* _TASK TO COMPLETE_
Your response should be every line from the entries that includes the string "sequential".

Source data
== Segment start ==
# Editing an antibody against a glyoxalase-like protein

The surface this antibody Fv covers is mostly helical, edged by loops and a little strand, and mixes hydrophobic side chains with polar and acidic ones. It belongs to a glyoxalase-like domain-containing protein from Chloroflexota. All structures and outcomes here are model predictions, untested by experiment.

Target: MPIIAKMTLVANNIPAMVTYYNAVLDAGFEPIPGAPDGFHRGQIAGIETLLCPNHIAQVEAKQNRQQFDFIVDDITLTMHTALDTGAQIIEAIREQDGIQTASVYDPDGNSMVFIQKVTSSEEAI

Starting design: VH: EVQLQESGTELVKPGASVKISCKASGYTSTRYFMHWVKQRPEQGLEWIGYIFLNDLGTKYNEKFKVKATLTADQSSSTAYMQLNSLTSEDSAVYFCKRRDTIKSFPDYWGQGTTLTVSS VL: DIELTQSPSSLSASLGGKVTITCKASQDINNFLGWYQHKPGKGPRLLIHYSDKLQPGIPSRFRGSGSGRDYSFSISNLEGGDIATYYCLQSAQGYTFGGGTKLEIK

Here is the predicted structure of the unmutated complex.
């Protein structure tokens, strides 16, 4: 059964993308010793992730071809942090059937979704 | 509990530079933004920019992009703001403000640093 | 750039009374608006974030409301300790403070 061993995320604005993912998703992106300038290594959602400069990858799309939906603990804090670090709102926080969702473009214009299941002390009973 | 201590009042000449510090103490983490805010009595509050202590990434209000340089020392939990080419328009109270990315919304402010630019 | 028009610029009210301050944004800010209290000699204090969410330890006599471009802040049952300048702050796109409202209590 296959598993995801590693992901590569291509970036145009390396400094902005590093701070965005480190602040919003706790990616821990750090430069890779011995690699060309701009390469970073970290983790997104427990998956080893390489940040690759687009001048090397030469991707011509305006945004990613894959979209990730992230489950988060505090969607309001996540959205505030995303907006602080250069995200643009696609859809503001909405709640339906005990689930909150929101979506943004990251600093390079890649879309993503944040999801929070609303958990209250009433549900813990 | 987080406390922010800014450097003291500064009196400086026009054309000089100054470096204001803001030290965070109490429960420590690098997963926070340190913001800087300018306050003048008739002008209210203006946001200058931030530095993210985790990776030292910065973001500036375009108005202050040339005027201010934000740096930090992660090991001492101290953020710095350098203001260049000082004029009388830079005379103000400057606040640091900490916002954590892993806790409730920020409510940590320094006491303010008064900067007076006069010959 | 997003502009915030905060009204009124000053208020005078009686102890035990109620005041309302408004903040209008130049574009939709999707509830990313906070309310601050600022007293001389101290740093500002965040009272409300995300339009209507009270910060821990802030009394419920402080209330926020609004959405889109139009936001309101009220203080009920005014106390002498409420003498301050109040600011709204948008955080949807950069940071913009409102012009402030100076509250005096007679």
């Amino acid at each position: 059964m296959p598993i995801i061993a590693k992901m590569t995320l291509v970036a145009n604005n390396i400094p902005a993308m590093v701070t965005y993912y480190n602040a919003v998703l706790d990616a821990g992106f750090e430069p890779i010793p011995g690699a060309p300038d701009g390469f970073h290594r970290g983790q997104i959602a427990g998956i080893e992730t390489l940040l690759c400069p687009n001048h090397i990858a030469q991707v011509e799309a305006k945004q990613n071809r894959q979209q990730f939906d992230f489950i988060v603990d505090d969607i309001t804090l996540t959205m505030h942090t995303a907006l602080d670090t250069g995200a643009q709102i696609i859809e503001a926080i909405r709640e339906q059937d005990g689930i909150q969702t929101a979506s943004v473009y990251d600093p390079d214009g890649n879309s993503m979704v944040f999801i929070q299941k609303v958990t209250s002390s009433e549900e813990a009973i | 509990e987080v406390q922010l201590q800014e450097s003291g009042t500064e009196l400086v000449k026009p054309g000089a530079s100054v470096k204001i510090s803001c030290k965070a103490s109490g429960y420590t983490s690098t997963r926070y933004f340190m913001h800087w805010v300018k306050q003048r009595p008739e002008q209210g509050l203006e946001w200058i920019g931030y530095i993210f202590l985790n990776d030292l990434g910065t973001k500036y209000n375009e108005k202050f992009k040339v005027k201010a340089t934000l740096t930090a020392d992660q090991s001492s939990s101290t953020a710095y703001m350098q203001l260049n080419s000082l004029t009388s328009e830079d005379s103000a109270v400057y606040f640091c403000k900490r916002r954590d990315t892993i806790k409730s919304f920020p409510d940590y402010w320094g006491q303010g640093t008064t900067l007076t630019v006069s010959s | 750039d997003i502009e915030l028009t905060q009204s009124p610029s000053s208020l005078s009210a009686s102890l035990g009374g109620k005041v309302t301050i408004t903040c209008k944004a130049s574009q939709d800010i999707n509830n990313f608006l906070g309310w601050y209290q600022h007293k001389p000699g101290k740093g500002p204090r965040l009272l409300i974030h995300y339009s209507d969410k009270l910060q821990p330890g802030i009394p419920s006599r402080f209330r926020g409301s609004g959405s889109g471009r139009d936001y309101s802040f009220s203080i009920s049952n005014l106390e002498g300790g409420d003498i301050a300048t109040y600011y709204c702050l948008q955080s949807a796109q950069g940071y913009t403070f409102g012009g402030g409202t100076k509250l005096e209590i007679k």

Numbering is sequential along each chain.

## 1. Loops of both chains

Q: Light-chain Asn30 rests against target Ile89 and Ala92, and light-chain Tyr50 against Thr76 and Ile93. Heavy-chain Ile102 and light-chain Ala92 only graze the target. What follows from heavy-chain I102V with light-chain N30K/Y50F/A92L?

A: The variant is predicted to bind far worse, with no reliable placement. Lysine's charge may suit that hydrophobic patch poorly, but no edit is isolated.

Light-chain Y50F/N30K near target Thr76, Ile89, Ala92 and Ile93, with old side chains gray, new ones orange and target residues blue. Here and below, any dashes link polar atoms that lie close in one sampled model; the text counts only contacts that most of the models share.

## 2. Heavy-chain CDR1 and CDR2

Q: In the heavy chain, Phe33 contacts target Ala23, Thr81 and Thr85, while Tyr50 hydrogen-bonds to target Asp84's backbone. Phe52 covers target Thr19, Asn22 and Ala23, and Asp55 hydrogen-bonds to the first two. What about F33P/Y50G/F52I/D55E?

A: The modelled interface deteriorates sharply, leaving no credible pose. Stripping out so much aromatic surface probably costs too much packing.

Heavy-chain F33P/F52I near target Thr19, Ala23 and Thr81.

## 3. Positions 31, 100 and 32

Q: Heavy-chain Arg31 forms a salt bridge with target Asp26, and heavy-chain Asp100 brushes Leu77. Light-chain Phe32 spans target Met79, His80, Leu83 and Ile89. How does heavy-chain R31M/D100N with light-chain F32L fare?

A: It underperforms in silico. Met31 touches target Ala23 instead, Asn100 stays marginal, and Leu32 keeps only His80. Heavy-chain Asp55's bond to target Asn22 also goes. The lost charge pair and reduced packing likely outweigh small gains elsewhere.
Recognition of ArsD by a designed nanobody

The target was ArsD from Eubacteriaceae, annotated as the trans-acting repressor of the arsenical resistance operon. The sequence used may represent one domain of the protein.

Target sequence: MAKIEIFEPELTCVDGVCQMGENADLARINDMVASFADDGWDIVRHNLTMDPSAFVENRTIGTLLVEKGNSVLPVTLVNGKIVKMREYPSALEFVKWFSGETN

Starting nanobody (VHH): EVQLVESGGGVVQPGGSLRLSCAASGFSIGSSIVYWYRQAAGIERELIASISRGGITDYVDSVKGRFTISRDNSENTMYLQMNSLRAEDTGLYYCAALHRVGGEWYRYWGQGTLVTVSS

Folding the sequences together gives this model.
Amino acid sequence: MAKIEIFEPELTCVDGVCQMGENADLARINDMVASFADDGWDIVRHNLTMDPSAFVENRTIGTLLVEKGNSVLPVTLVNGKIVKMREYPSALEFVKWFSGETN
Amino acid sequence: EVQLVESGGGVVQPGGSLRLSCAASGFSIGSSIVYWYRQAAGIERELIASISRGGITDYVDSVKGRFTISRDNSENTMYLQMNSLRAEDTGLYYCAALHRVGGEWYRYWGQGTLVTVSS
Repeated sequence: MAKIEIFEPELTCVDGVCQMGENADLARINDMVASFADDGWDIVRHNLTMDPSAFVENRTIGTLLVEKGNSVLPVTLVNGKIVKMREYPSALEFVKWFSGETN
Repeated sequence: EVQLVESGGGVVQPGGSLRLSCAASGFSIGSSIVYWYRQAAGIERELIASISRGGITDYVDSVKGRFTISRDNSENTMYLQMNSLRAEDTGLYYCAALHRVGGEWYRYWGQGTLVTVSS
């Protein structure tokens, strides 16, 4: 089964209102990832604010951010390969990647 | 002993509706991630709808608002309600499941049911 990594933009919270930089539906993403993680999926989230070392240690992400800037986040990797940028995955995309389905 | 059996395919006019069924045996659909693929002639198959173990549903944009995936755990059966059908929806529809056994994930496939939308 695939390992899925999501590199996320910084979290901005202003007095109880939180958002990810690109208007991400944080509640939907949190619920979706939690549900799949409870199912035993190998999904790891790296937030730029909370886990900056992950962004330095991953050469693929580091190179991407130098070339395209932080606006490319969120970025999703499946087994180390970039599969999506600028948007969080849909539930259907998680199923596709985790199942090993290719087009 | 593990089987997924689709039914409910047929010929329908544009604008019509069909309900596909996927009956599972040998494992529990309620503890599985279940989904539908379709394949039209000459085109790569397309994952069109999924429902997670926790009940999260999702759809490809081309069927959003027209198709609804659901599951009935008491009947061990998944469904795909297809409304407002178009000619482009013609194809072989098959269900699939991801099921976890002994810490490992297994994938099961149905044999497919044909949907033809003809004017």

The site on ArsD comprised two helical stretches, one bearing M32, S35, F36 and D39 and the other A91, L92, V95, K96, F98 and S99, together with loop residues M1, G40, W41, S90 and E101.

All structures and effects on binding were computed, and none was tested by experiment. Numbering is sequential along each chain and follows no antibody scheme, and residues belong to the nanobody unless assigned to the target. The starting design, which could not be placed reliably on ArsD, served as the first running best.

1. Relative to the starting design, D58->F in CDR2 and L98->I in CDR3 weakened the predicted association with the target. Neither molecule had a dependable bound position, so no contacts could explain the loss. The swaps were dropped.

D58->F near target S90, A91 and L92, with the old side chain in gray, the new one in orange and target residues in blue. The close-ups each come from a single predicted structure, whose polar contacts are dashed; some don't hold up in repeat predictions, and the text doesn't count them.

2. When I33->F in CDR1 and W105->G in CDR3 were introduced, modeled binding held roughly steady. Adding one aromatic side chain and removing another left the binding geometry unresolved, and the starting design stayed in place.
== Segment end ==
* _SOLUTION_
Numbering is sequential along each chain.
All structures and effects on binding were computed, and none was tested by experiment. Numbering is sequential along each chain and follows no antibody scheme, and residues belong to the nanobody unless assigned to the target. The starting design, which could not be placed reliably on ArsD, served as the first running best.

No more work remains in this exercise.